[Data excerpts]
=== Section Start ===

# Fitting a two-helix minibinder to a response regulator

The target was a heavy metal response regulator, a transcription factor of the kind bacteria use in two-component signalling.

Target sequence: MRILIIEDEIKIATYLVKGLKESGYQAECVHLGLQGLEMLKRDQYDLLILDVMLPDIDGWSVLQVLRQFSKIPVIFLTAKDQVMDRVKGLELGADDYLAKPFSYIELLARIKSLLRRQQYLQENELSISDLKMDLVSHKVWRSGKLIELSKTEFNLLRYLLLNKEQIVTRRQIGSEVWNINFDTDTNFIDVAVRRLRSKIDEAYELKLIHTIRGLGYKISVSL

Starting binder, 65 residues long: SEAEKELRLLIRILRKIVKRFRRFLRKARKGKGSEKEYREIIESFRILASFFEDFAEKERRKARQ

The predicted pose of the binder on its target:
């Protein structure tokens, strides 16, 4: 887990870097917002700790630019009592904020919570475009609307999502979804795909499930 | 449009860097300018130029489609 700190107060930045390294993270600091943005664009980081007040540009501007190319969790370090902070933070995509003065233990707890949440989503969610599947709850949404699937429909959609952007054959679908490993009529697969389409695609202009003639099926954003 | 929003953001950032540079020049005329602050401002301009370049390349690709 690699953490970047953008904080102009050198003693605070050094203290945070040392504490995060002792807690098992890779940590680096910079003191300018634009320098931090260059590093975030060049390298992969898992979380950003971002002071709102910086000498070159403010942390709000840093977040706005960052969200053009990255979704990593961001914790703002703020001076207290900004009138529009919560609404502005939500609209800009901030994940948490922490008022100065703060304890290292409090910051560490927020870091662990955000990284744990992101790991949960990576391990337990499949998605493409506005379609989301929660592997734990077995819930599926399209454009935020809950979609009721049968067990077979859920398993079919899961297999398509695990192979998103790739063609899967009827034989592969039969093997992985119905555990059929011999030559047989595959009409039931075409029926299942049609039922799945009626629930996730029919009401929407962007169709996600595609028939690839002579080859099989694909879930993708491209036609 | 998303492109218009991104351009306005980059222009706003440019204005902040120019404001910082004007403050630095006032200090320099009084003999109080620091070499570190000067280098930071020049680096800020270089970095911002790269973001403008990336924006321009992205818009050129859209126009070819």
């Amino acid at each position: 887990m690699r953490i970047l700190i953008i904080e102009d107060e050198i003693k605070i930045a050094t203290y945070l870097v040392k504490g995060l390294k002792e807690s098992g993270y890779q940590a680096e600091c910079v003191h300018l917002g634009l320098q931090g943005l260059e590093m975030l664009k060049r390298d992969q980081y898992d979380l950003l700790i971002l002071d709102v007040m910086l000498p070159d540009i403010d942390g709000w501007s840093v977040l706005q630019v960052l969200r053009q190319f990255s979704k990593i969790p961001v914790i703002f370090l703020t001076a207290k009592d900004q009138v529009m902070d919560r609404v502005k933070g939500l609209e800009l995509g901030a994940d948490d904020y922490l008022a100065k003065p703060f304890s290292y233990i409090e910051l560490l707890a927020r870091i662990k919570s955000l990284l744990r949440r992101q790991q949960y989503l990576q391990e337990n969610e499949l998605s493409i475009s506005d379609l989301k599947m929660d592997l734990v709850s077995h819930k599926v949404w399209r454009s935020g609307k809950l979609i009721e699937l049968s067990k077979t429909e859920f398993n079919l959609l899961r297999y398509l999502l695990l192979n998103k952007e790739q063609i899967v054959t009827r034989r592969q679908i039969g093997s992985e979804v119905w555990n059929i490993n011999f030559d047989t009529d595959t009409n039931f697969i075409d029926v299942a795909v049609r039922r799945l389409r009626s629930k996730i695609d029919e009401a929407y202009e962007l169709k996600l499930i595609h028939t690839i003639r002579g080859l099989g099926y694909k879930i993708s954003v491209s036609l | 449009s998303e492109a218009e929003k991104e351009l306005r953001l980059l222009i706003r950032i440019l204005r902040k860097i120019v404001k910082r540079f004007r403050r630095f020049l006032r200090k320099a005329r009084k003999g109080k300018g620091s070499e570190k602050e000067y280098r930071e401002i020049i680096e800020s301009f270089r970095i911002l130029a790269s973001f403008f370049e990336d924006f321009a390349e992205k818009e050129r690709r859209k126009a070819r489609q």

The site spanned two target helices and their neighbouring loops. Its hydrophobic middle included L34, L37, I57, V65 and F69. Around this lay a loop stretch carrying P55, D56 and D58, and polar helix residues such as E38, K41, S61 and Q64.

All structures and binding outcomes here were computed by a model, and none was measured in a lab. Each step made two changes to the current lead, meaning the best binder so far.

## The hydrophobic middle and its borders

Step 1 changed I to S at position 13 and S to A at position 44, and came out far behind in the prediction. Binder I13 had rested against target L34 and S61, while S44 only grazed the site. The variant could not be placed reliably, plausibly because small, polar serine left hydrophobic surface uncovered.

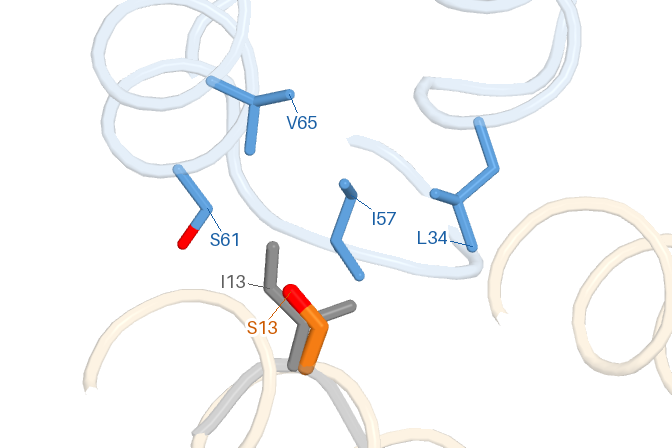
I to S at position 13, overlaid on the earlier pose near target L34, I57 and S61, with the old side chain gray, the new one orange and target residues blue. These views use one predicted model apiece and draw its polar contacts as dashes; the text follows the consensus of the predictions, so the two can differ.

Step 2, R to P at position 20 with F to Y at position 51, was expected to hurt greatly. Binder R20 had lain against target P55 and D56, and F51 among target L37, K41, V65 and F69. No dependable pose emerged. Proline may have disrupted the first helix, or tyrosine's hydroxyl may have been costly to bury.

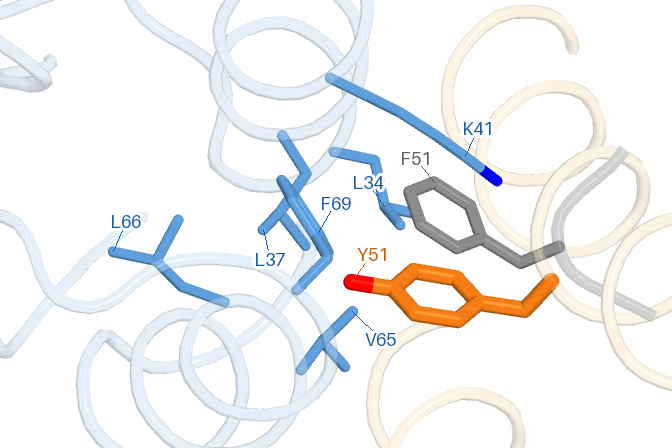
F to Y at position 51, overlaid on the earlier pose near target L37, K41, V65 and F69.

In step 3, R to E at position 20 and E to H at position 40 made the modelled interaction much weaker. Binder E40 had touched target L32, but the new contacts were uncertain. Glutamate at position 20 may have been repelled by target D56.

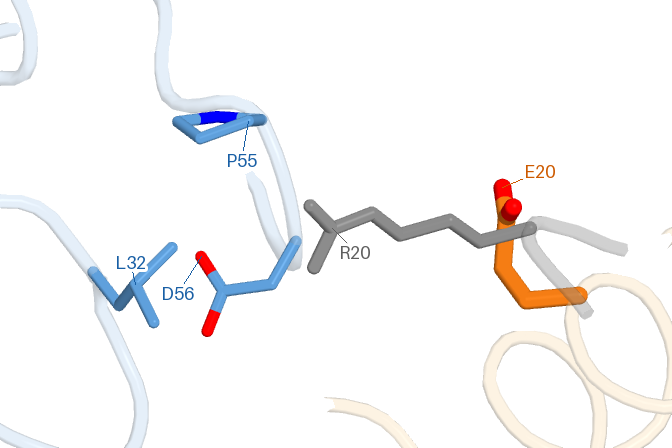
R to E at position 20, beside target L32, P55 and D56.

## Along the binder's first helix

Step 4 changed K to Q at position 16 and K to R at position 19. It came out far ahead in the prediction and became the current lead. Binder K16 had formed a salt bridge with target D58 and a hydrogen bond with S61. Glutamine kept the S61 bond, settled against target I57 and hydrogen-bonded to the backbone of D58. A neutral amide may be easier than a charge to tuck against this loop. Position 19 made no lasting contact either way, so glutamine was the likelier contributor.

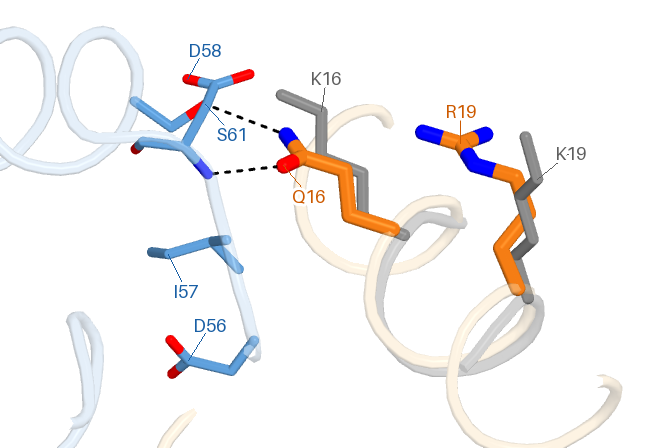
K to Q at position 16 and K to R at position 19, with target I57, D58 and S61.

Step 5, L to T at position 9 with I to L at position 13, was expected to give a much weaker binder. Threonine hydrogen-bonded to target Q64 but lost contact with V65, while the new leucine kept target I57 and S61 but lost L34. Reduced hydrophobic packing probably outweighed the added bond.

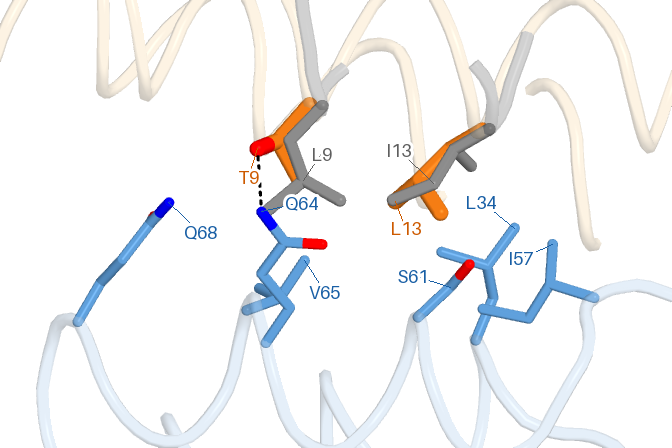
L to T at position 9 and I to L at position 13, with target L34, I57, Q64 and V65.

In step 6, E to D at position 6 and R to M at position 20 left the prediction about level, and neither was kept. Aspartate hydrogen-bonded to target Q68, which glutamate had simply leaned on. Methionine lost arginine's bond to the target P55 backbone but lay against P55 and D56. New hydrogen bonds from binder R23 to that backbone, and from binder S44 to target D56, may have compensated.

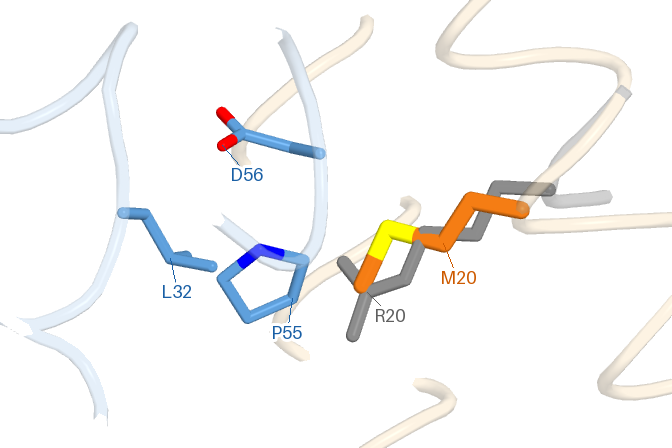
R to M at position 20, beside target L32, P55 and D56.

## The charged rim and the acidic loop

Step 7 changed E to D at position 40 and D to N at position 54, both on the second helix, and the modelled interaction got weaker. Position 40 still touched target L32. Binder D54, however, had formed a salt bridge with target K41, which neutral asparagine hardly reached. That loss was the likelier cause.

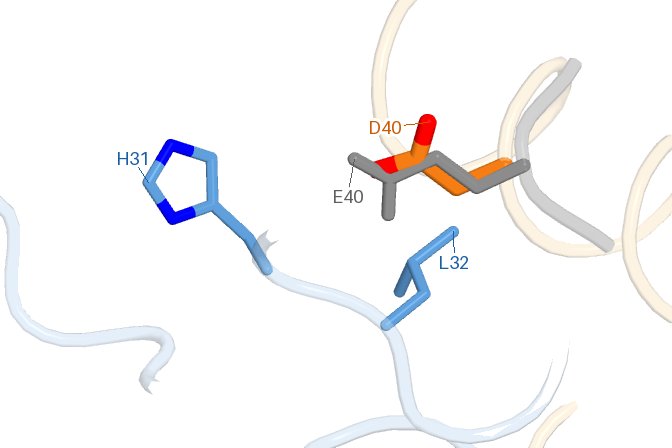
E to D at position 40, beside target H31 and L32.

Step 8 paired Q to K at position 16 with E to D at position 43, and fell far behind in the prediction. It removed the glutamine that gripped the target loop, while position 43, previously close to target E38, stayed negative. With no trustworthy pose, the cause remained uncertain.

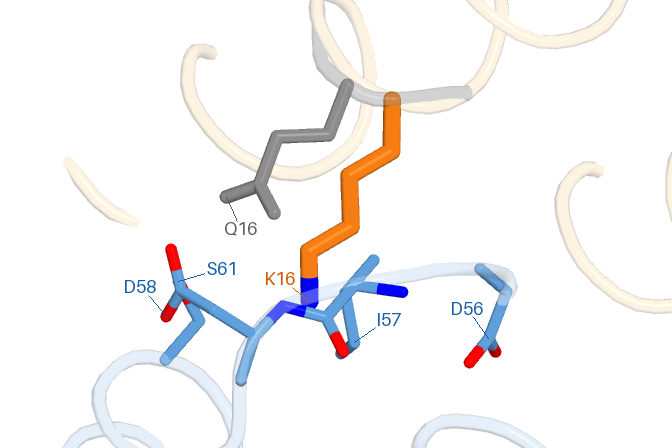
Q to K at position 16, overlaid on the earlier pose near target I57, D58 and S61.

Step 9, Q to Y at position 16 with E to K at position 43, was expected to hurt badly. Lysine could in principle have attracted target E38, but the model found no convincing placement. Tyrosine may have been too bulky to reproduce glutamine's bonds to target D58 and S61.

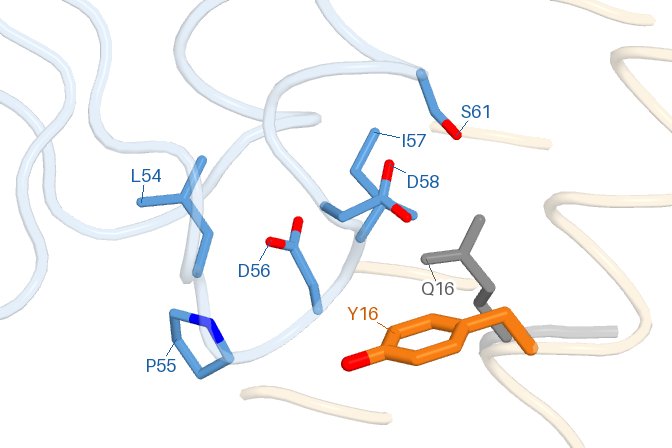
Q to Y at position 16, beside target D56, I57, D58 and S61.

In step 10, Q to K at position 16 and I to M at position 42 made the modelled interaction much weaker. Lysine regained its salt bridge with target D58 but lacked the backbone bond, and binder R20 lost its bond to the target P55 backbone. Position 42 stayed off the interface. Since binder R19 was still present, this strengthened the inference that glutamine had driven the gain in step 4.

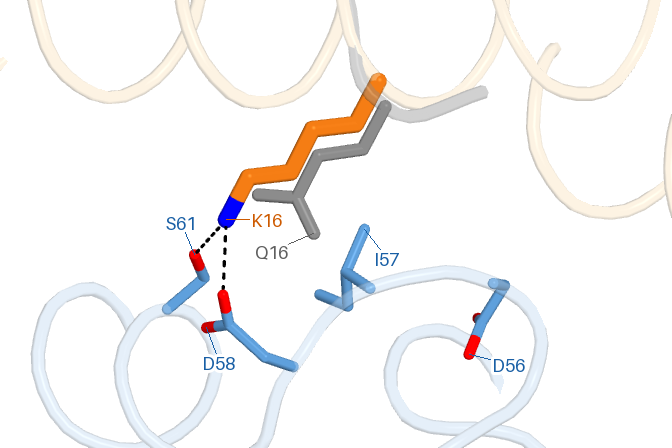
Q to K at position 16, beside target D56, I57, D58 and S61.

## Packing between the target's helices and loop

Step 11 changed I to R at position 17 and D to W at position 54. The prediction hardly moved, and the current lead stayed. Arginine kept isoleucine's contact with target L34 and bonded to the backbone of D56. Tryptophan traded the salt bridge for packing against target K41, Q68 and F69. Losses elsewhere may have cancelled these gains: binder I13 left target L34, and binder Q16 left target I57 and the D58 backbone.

=== Section End ===

TASK BRIEF> Work out the count of lines in the data above containing the string "earlier". Give it alone.

WRITTEN REPLY> 3